### Dataset excerpts

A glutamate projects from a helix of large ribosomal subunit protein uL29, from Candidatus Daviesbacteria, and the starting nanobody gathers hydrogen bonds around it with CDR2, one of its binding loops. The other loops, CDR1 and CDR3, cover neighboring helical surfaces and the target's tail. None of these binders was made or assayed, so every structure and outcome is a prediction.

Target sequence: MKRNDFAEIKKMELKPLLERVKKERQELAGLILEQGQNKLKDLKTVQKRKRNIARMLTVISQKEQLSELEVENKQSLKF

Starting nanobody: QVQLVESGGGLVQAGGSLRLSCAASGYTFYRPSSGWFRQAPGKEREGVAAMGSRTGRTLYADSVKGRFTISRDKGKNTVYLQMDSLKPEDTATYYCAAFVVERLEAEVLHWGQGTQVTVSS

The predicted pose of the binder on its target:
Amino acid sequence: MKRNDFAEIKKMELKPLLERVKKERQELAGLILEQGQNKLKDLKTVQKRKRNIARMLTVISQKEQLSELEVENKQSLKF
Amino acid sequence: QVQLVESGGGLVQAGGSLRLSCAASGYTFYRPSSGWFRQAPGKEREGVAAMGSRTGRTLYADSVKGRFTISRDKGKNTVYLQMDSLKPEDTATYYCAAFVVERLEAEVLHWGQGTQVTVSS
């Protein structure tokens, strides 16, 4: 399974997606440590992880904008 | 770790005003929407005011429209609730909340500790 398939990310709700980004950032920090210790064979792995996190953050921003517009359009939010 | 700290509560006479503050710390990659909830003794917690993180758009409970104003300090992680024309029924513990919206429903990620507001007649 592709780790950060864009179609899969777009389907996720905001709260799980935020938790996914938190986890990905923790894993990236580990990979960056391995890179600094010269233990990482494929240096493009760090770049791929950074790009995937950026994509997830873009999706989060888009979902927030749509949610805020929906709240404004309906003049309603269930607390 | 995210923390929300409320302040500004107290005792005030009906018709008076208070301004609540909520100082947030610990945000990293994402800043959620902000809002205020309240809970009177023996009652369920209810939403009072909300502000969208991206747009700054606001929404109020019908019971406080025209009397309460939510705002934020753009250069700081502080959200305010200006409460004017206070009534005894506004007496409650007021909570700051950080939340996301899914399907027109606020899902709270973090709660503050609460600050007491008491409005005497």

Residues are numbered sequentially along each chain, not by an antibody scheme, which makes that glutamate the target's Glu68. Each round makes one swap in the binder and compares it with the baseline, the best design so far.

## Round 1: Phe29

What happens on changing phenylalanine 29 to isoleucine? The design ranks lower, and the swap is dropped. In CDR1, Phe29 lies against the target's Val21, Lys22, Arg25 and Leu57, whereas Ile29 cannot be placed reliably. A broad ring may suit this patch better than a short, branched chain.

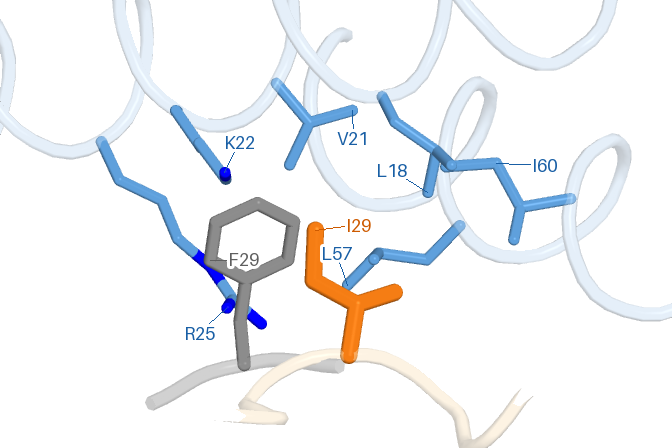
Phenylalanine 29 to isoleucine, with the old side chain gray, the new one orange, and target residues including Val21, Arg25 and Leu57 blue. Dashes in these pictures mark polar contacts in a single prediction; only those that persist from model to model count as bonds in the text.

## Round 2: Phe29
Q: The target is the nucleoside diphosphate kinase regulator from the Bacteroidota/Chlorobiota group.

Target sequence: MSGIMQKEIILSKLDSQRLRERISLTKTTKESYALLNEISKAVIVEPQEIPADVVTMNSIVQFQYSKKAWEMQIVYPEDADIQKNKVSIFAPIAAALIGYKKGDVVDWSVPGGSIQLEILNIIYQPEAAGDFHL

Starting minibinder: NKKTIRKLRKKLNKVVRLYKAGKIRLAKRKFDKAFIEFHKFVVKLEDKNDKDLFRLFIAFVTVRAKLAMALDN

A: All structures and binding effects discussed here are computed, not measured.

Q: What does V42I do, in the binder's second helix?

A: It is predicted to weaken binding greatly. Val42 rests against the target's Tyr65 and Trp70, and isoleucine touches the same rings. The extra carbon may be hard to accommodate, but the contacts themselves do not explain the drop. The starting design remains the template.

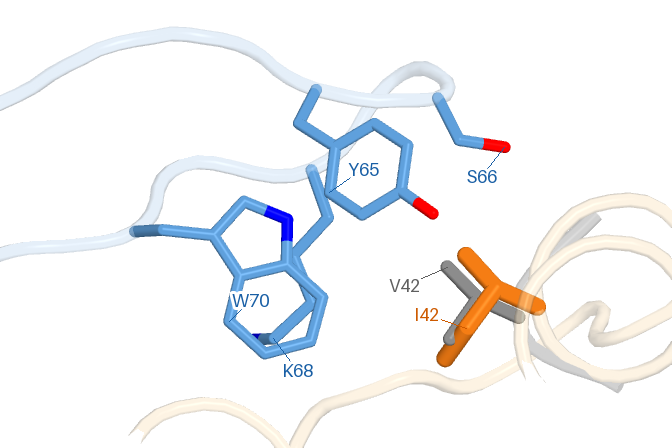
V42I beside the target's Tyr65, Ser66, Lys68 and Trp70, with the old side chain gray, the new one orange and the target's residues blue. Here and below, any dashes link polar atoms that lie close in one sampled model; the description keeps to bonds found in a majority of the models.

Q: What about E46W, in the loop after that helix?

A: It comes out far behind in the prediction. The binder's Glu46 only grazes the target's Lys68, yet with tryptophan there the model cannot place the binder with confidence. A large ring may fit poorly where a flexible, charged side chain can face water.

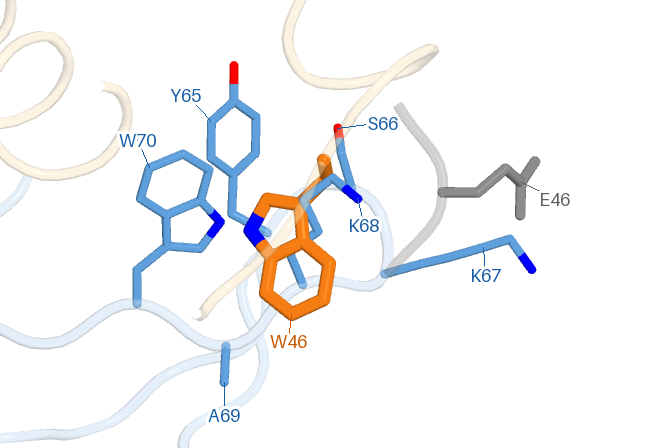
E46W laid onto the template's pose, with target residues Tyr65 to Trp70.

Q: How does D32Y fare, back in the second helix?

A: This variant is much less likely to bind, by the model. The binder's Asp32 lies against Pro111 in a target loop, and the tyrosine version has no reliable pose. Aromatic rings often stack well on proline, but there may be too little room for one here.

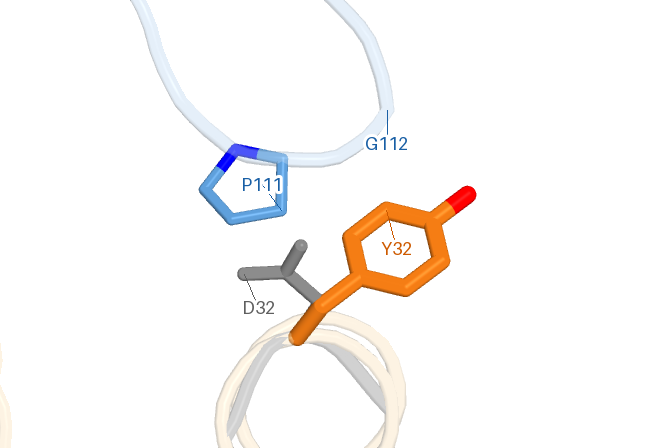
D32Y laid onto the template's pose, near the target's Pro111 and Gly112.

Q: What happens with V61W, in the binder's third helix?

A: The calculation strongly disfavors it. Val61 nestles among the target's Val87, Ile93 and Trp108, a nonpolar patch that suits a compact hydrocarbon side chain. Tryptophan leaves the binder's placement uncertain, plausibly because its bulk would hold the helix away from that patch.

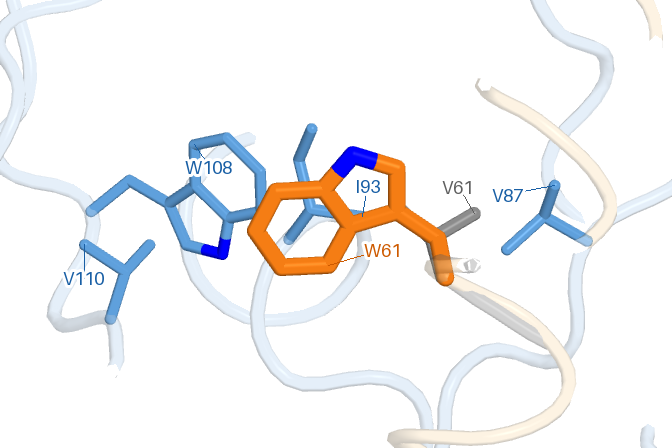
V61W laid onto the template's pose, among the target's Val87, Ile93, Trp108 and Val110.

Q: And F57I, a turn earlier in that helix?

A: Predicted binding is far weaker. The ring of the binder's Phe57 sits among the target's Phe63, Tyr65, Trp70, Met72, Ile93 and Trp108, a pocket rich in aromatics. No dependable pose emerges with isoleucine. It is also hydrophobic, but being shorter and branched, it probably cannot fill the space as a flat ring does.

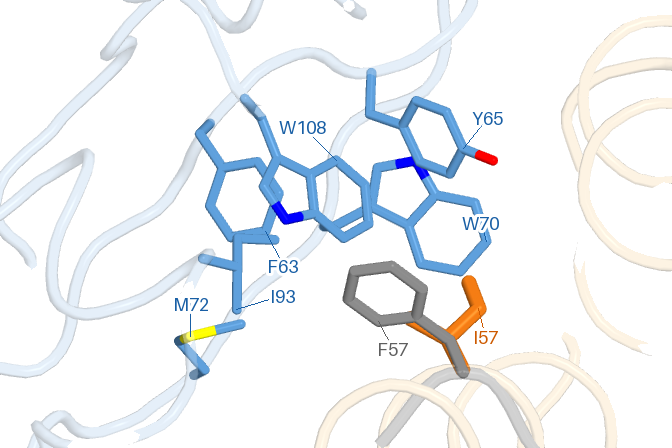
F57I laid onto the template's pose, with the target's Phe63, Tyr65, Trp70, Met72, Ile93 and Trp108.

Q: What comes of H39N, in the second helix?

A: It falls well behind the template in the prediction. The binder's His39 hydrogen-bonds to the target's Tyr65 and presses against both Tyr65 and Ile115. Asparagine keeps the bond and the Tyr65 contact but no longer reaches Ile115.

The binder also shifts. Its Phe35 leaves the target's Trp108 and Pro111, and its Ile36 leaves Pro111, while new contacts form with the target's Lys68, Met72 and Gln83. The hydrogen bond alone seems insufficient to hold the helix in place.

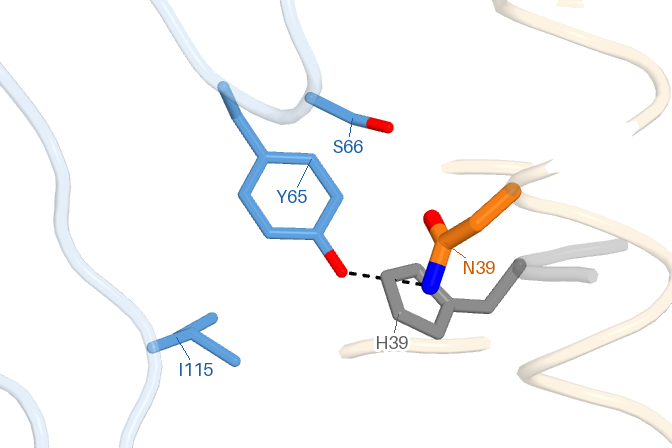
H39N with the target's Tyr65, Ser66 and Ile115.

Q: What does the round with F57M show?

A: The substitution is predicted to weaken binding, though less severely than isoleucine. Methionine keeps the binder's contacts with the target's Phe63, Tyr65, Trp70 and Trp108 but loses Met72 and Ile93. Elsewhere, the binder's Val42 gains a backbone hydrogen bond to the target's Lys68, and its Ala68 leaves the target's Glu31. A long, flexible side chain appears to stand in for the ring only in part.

### Work request
Search the entries for the word "onto" and show every line that has it.

### Task response
E46W laid onto the template's pose, with target residues Tyr65 to Trp70.
D32Y laid onto the template's pose, near the target's Pro111 and Gly112.
V61W laid onto the template's pose, among the target's Val87, Ile93, Trp108 and Val110.
F57I laid onto the template's pose, with the target's Phe63, Tyr65, Trp70, Met72, Ile93 and Trp108.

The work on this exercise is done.